Segment Open
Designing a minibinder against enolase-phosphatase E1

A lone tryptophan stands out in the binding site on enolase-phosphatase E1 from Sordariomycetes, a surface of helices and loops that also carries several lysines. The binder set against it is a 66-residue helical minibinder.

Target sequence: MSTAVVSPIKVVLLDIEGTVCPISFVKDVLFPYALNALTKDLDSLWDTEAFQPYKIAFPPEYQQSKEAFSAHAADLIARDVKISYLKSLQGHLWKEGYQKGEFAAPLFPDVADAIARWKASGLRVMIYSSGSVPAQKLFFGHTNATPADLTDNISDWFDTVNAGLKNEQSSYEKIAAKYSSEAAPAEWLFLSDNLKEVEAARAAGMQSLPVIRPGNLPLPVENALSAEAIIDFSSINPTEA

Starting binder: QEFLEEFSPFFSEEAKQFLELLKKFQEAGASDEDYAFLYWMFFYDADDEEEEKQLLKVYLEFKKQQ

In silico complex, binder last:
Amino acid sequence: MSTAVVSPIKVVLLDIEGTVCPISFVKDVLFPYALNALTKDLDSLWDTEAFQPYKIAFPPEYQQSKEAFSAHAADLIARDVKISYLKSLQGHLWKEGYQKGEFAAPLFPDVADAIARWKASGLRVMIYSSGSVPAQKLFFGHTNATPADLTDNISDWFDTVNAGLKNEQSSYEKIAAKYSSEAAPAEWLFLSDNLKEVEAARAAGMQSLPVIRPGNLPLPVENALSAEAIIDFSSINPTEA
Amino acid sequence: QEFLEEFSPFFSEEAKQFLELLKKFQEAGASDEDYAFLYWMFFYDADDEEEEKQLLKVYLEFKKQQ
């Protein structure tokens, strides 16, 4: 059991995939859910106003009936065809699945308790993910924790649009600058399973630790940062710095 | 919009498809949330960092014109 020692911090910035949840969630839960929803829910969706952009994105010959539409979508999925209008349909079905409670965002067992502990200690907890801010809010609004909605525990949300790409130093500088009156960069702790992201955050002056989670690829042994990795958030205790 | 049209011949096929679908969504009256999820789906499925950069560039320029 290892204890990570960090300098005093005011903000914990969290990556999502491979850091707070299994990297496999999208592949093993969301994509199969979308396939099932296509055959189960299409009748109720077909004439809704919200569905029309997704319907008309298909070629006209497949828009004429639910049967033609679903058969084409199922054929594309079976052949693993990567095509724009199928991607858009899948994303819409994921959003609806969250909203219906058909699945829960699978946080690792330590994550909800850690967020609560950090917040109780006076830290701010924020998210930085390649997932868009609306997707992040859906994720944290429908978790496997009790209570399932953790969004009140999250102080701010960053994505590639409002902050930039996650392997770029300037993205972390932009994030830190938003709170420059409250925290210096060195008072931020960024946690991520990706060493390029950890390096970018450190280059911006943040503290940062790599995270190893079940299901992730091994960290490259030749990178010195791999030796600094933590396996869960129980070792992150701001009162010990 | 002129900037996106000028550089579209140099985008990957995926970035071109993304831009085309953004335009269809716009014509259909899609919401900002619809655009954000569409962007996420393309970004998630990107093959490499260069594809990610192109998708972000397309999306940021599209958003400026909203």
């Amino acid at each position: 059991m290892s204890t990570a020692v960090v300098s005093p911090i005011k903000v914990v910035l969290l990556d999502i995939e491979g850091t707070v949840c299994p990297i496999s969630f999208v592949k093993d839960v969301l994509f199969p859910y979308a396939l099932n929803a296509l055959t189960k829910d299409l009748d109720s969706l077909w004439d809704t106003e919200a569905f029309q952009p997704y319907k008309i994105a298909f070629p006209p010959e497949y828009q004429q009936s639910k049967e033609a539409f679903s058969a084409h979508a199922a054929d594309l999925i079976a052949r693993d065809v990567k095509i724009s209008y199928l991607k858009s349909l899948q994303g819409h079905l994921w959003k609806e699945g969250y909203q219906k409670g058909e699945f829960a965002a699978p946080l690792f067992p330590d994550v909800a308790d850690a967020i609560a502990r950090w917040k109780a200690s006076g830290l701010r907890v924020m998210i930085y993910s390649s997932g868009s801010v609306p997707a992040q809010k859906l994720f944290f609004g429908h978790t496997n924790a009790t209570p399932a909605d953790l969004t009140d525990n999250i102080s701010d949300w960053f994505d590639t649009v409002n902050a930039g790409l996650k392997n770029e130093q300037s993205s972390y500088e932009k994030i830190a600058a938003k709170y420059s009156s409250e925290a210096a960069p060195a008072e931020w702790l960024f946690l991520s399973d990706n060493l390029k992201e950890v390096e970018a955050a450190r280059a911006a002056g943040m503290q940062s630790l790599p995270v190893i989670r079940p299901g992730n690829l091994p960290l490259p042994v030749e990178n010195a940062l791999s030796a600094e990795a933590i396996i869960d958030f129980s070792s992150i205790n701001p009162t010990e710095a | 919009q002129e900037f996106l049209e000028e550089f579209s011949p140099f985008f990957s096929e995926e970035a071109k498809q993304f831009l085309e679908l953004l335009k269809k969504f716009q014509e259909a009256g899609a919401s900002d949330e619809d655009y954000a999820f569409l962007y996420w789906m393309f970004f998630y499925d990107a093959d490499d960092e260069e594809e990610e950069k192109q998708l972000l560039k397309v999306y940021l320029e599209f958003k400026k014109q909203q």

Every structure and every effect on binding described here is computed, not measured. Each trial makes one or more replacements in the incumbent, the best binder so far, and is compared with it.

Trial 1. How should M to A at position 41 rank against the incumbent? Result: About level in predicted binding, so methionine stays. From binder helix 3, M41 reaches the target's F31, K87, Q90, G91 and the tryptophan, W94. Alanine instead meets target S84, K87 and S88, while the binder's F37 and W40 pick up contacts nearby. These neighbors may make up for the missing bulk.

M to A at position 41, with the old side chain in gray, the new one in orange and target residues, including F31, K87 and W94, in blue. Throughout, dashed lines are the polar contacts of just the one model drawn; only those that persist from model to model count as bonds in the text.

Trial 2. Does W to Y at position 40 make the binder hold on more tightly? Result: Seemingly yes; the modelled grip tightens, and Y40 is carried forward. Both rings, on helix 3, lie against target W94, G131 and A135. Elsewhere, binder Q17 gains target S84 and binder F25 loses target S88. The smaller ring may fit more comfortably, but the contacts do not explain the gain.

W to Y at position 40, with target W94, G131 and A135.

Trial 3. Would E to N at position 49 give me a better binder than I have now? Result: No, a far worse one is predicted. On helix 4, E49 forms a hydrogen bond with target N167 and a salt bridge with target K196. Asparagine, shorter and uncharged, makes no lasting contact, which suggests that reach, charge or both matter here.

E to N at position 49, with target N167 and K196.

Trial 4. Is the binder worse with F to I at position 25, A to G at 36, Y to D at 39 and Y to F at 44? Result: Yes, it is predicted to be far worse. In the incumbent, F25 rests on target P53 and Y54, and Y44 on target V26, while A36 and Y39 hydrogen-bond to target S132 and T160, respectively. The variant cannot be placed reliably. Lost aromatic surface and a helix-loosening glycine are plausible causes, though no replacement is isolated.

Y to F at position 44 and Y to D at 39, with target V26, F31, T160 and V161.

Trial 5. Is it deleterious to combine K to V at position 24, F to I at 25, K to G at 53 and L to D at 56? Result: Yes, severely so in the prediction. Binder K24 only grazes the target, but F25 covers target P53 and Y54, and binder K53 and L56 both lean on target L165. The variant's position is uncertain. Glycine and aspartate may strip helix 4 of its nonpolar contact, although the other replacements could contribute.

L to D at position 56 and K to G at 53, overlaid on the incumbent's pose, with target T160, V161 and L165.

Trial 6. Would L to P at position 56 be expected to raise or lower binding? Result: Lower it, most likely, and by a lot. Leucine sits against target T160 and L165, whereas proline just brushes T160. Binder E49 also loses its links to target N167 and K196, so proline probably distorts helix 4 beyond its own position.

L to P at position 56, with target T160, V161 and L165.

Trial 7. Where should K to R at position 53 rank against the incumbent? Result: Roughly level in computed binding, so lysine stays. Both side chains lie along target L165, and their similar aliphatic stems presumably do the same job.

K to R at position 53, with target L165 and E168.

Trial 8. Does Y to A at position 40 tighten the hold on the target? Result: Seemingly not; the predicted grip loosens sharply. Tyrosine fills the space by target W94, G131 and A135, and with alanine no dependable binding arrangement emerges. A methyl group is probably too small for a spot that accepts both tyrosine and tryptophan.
Segment Closed
* _Task to carry out_
Extract from the records above the lines from the one containing "Trial 1. How" to the one containing "M to A at position 41, with", both lines included, exactly as they appear and with nothing else.

* _Response to the exercise_
Trial 1. How should M to A at position 41 rank against the incumbent? Result: About level in predicted binding, so methionine stays. From binder helix 3, M41 reaches the target's F31, K87, Q90, G91 and the tryptophan, W94. Alanine instead meets target S84, K87 and S88, while the binder's F37 and W40 pick up contacts nearby. These neighbors may make up for the missing bulk.

M to A at position 41, with the old side chain in gray, the new one in orange and target residues, including F31, K87 and W94, in blue. Throughout, dashed lines are the polar contacts of just the one model drawn; only those that persist from model to model count as bonds in the text.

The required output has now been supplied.